*** Opening MATERIAL FOR THIS EXERCISE ***
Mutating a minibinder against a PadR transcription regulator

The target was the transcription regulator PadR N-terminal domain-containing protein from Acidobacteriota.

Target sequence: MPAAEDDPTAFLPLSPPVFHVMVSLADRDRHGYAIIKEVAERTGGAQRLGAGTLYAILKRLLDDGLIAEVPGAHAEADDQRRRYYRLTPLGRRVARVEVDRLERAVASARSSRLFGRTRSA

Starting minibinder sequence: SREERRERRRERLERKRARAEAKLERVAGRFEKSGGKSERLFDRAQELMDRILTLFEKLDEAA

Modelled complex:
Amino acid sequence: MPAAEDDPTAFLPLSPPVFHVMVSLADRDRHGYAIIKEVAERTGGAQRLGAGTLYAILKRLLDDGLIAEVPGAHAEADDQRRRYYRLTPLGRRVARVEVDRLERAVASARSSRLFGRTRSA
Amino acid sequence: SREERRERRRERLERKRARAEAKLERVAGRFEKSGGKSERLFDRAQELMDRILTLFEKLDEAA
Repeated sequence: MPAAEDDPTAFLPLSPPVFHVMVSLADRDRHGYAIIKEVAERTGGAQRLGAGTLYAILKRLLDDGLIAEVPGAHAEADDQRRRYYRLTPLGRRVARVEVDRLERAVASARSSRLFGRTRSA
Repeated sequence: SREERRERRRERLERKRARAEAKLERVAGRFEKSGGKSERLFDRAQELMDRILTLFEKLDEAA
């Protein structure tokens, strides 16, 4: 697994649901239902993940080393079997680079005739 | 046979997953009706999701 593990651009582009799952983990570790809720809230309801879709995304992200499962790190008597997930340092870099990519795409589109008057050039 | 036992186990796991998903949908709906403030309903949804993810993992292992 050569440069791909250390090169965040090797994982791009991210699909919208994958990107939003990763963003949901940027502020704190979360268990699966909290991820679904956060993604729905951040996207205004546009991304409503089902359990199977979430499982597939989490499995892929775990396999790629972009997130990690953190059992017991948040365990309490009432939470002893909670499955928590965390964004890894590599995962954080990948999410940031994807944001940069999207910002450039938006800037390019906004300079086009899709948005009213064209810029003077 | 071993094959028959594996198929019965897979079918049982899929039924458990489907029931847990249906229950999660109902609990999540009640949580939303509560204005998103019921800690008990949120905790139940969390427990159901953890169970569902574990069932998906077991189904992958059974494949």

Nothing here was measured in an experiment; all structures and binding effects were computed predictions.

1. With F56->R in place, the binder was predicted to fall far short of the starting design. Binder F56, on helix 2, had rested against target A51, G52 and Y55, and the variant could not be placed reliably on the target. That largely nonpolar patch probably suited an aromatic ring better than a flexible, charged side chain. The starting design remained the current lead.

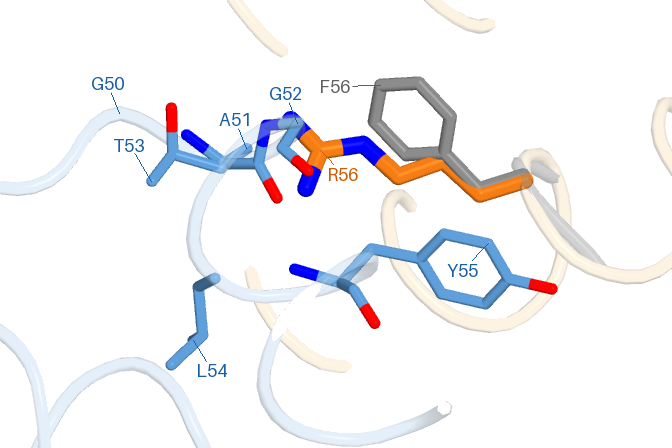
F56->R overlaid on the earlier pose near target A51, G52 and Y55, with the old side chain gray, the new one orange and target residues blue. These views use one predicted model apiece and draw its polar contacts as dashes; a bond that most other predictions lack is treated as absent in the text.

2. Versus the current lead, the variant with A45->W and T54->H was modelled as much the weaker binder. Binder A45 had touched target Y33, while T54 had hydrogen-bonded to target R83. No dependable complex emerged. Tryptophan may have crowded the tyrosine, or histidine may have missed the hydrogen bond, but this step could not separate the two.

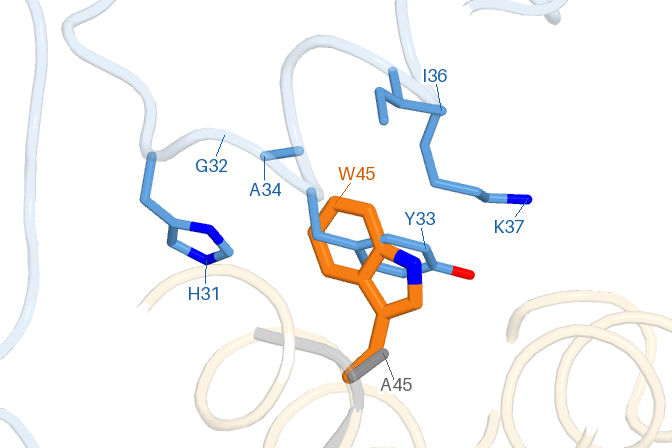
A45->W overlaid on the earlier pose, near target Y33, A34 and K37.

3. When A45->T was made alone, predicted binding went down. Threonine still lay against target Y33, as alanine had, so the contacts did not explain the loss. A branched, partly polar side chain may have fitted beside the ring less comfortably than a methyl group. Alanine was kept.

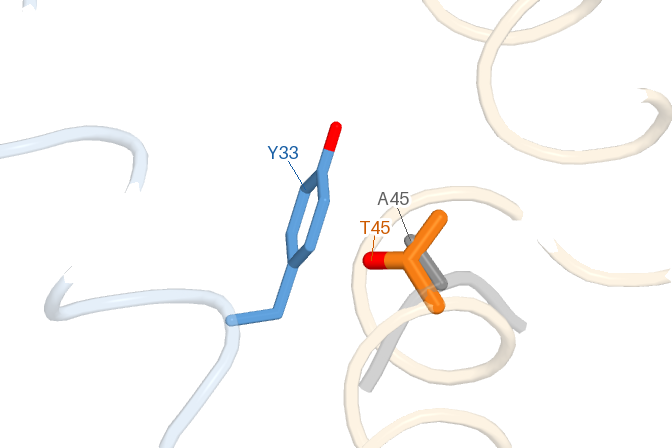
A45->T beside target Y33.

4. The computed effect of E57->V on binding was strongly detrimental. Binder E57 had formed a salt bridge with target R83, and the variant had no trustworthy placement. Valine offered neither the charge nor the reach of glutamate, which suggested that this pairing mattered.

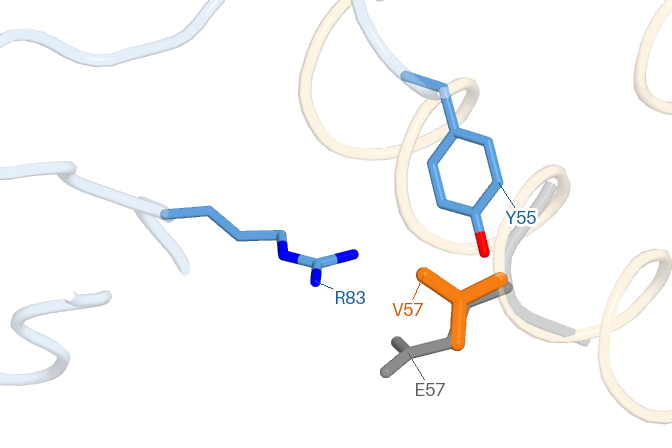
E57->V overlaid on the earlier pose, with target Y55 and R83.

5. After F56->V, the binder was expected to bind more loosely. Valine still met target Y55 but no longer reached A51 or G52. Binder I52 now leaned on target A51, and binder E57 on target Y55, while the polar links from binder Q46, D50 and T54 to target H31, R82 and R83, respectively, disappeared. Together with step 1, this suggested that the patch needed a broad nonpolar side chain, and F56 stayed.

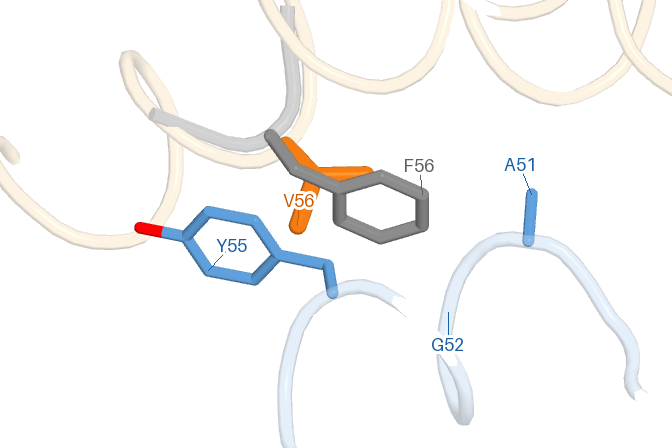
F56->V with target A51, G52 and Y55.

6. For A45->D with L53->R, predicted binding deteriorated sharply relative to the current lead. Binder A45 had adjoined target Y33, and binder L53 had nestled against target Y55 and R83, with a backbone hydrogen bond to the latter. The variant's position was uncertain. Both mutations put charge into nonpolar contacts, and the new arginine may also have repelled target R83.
*** Closing MATERIAL FOR THIS EXERCISE ***
*** Opening MATERIAL FOR THIS EXERCISE ***
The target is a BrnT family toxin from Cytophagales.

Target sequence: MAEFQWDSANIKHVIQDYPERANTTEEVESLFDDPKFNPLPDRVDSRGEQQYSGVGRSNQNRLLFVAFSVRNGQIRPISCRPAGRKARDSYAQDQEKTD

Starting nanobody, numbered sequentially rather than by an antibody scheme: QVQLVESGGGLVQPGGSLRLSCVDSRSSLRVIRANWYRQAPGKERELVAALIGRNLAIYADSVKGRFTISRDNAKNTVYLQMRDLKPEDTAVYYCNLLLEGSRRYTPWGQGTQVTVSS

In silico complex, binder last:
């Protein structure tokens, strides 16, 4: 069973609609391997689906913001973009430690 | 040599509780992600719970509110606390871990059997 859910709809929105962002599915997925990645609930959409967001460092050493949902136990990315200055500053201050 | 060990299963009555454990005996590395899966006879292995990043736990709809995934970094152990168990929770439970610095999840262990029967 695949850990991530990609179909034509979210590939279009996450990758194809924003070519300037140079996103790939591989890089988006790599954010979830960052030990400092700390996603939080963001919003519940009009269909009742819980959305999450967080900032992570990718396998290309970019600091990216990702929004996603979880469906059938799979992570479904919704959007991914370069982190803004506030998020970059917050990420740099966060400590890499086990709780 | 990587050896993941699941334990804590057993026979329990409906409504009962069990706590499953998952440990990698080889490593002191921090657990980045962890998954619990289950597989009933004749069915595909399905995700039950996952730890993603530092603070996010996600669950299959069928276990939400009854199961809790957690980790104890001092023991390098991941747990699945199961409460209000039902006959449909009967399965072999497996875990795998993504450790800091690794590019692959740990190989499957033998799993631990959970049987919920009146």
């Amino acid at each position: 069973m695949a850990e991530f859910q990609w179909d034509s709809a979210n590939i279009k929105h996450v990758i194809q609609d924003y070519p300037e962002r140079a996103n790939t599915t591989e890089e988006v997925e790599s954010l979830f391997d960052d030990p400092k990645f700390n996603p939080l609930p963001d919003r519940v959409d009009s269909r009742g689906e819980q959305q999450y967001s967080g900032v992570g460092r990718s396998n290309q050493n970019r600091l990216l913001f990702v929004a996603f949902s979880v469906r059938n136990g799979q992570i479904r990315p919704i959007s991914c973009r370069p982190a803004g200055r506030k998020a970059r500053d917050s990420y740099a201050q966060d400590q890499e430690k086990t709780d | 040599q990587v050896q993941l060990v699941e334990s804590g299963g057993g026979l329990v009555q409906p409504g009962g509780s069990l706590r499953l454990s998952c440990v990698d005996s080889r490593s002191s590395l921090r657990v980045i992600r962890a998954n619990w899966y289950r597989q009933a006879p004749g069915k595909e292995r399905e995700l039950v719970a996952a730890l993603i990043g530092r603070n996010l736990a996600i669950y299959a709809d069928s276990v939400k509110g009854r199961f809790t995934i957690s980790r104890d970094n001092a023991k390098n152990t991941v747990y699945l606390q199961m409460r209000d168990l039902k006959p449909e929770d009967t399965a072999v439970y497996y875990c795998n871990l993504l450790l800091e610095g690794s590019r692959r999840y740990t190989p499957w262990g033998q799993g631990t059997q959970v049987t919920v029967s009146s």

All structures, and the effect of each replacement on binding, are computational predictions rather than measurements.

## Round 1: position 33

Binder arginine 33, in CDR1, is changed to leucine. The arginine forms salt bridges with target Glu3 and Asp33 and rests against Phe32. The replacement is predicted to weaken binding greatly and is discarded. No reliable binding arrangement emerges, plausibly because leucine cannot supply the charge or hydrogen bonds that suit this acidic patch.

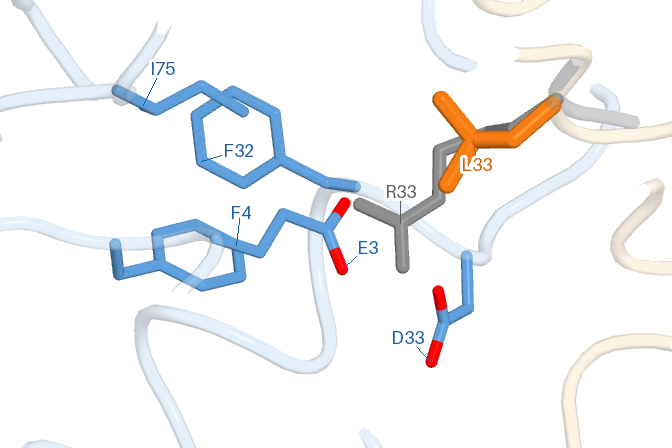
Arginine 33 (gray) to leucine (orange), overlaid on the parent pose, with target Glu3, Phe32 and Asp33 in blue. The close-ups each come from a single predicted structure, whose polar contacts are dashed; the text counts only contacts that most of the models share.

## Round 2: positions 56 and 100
*** Closing MATERIAL FOR THIS EXERCISE ***
* **ACTIVITY**: Transcribe, exactly and without additions, the lines of the records above, beginning with the line that contains "A45->W overlaid on" and ending with the line that contains "3. When A45->T", both included.

* **RESULT OF THIS TASK**:
A45->W overlaid on the earlier pose, near target Y33, A34 and K37.

3. When A45->T was made alone, predicted binding went down. Threonine still lay against target Y33, as alanine had, so the contacts did not explain the loss. A branched, partly polar side chain may have fitted beside the ring less comfortably than a methyl group. Alanine was kept.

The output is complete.